▸ WHAT YOU NEED TO DO:
From the first line of the data below through the line holding "The target is", write out each line exactly as it stands.

Source data
== == ==

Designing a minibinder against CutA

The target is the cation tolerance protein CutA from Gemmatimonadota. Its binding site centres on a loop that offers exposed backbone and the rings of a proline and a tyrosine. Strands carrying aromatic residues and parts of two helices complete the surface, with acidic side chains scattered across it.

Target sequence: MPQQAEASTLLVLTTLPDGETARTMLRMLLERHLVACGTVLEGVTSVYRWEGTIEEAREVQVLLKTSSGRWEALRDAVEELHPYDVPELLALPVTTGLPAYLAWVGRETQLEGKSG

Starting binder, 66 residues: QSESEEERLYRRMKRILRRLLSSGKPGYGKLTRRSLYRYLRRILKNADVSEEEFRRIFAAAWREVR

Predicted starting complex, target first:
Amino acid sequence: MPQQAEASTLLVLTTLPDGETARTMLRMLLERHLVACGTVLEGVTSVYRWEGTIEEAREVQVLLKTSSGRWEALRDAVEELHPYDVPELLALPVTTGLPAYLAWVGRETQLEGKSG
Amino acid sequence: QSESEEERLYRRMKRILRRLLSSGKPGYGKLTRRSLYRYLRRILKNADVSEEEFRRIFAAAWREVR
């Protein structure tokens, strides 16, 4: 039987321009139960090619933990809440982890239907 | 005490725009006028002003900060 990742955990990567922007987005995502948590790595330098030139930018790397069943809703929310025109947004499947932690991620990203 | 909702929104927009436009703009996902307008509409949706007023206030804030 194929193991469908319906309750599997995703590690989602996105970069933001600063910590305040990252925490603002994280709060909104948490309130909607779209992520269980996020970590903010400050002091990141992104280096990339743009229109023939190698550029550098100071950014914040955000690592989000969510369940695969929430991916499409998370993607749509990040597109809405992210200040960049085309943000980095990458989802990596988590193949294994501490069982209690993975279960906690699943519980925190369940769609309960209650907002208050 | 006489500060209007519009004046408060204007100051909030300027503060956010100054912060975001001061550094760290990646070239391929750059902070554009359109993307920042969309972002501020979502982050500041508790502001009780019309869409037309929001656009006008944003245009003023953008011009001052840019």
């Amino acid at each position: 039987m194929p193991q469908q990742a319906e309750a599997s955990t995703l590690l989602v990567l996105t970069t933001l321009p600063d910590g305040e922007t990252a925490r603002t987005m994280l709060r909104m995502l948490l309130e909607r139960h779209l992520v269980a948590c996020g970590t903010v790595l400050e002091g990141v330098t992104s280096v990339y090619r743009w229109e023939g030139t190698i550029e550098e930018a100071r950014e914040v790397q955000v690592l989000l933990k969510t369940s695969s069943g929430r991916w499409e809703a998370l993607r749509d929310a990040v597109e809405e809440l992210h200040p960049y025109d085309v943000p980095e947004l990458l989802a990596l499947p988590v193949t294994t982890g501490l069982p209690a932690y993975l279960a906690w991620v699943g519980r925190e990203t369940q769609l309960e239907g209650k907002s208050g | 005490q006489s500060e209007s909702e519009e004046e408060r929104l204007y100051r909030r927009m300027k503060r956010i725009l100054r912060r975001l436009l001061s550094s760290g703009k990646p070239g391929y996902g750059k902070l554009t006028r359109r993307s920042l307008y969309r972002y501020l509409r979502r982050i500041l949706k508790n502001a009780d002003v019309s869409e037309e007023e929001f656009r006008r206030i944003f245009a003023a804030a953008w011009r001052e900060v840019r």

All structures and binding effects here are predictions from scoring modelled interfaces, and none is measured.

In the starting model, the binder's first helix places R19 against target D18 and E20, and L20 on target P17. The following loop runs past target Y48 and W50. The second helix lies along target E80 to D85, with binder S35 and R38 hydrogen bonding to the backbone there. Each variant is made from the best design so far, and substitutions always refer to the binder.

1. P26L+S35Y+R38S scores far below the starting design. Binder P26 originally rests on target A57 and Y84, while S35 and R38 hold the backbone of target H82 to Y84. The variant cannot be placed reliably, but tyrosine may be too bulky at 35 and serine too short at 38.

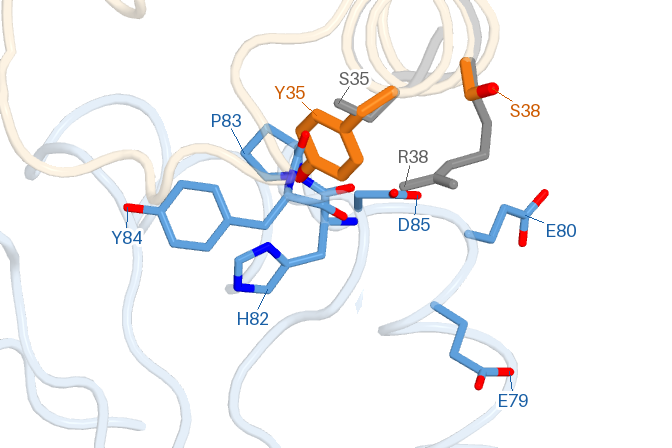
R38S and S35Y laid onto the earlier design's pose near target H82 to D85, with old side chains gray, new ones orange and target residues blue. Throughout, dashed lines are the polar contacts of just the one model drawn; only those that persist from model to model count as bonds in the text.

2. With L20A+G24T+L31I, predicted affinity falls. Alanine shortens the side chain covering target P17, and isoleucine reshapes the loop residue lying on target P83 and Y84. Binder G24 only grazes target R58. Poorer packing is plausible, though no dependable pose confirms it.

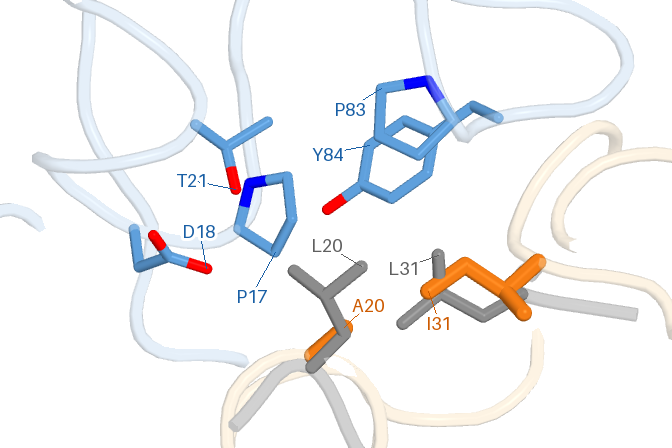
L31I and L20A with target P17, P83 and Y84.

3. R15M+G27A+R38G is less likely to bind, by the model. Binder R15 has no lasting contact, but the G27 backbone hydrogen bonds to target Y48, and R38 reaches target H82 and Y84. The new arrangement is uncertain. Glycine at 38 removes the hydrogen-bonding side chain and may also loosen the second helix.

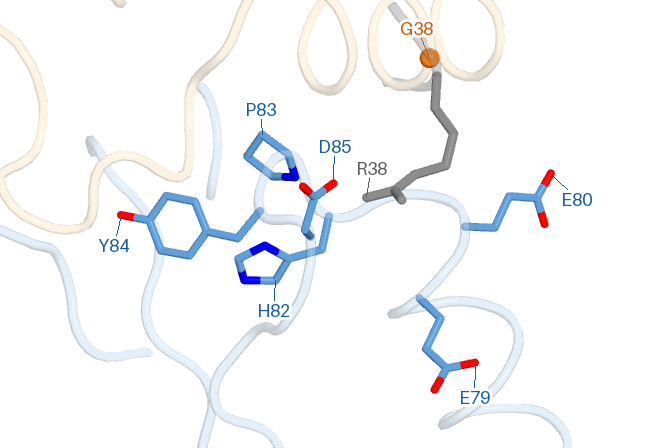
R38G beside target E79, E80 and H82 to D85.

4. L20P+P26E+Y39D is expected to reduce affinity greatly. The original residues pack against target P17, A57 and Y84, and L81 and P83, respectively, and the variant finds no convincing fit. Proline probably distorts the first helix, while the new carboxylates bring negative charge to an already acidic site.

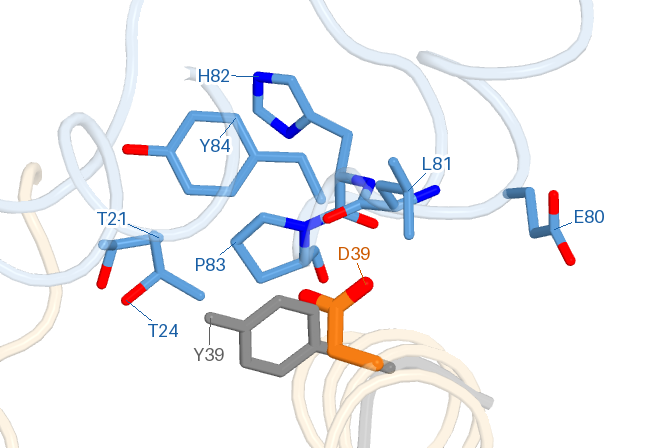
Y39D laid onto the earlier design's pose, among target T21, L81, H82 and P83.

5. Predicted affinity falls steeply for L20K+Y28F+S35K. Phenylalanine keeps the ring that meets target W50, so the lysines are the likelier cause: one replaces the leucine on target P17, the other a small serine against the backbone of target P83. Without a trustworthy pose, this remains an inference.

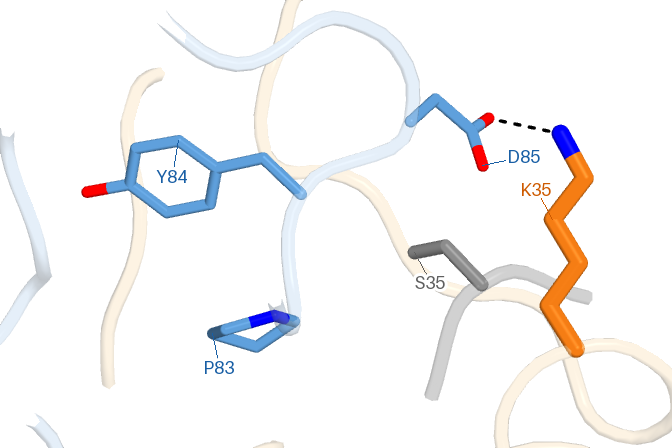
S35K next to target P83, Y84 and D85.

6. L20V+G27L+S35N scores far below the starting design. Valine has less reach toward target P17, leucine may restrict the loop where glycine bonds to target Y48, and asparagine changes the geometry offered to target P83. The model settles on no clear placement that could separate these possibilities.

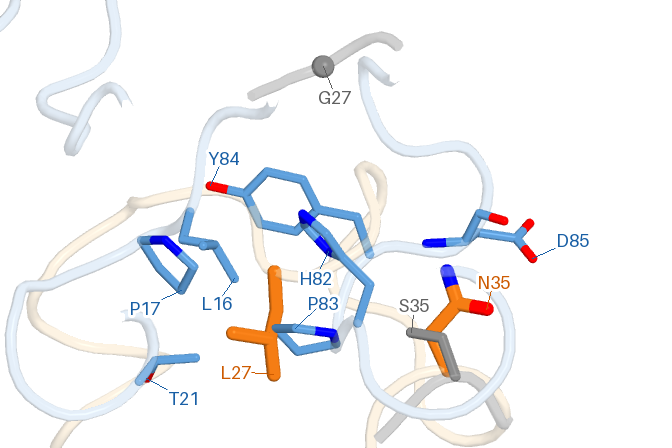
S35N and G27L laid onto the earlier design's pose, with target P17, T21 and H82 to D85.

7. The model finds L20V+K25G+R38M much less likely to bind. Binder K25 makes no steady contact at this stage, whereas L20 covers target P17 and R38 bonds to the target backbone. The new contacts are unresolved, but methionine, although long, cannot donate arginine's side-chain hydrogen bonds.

== == ==

▸ ANSWER FOR THE TASK:
Designing a minibinder against CutA

The target is the cation tolerance protein CutA from Gemmatimonadota. Its binding site centres on a loop that offers exposed backbone and the rings of a proline and a tyrosine. Strands carrying aromatic residues and parts of two helices complete the surface, with acidic side chains scattered across it.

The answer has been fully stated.